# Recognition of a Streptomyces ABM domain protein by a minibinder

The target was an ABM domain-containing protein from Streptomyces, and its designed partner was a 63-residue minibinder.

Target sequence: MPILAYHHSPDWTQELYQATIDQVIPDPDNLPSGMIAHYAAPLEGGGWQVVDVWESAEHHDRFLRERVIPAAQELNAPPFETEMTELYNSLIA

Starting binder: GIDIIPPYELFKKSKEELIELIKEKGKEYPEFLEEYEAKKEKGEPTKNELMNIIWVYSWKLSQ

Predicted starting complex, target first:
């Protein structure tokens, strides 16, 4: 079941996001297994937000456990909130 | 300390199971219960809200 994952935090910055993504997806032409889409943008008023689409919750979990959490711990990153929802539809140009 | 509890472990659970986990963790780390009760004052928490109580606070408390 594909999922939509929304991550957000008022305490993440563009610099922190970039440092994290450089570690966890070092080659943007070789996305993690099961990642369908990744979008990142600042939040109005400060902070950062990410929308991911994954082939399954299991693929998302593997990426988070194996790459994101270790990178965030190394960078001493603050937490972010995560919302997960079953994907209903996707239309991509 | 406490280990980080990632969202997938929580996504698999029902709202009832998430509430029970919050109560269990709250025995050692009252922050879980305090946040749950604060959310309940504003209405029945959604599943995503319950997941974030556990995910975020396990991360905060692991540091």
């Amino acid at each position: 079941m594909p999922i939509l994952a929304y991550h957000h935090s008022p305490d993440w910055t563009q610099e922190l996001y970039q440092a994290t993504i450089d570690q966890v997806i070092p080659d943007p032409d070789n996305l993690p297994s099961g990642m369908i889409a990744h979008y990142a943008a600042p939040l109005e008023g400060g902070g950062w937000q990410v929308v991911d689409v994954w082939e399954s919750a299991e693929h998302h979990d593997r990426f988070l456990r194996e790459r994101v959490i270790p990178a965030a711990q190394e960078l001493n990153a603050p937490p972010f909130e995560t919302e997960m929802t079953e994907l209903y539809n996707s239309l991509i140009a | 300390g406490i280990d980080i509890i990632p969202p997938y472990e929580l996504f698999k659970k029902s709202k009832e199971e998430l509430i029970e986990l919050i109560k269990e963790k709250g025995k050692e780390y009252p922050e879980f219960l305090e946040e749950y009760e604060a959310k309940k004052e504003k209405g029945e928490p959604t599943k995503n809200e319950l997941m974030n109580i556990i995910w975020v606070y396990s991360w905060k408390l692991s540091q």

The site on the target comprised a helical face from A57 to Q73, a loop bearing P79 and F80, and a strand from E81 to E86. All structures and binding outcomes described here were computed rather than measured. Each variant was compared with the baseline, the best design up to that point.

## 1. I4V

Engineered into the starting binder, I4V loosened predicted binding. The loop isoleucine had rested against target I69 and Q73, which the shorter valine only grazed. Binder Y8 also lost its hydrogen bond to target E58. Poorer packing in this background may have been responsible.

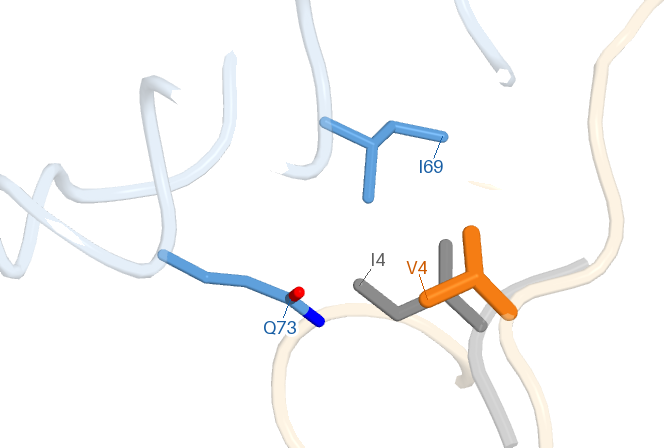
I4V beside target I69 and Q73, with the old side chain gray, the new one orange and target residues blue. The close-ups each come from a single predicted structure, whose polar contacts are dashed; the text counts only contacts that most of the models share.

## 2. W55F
* * * * * * *
Some of the data mentions "only". Copy every line where it does.

▶ Solved problem
Engineered into the starting binder, I4V loosened predicted binding. The loop isoleucine had rested against target I69 and Q73, which the shorter valine only grazed. Binder Y8 also lost its hydrogen bond to target E58. Poorer packing in this background may have been responsible.
I4V beside target I69 and Q73, with the old side chain gray, the new one orange and target residues blue. The close-ups each come from a single predicted structure, whose polar contacts are dashed; the text counts only contacts that most of the models share.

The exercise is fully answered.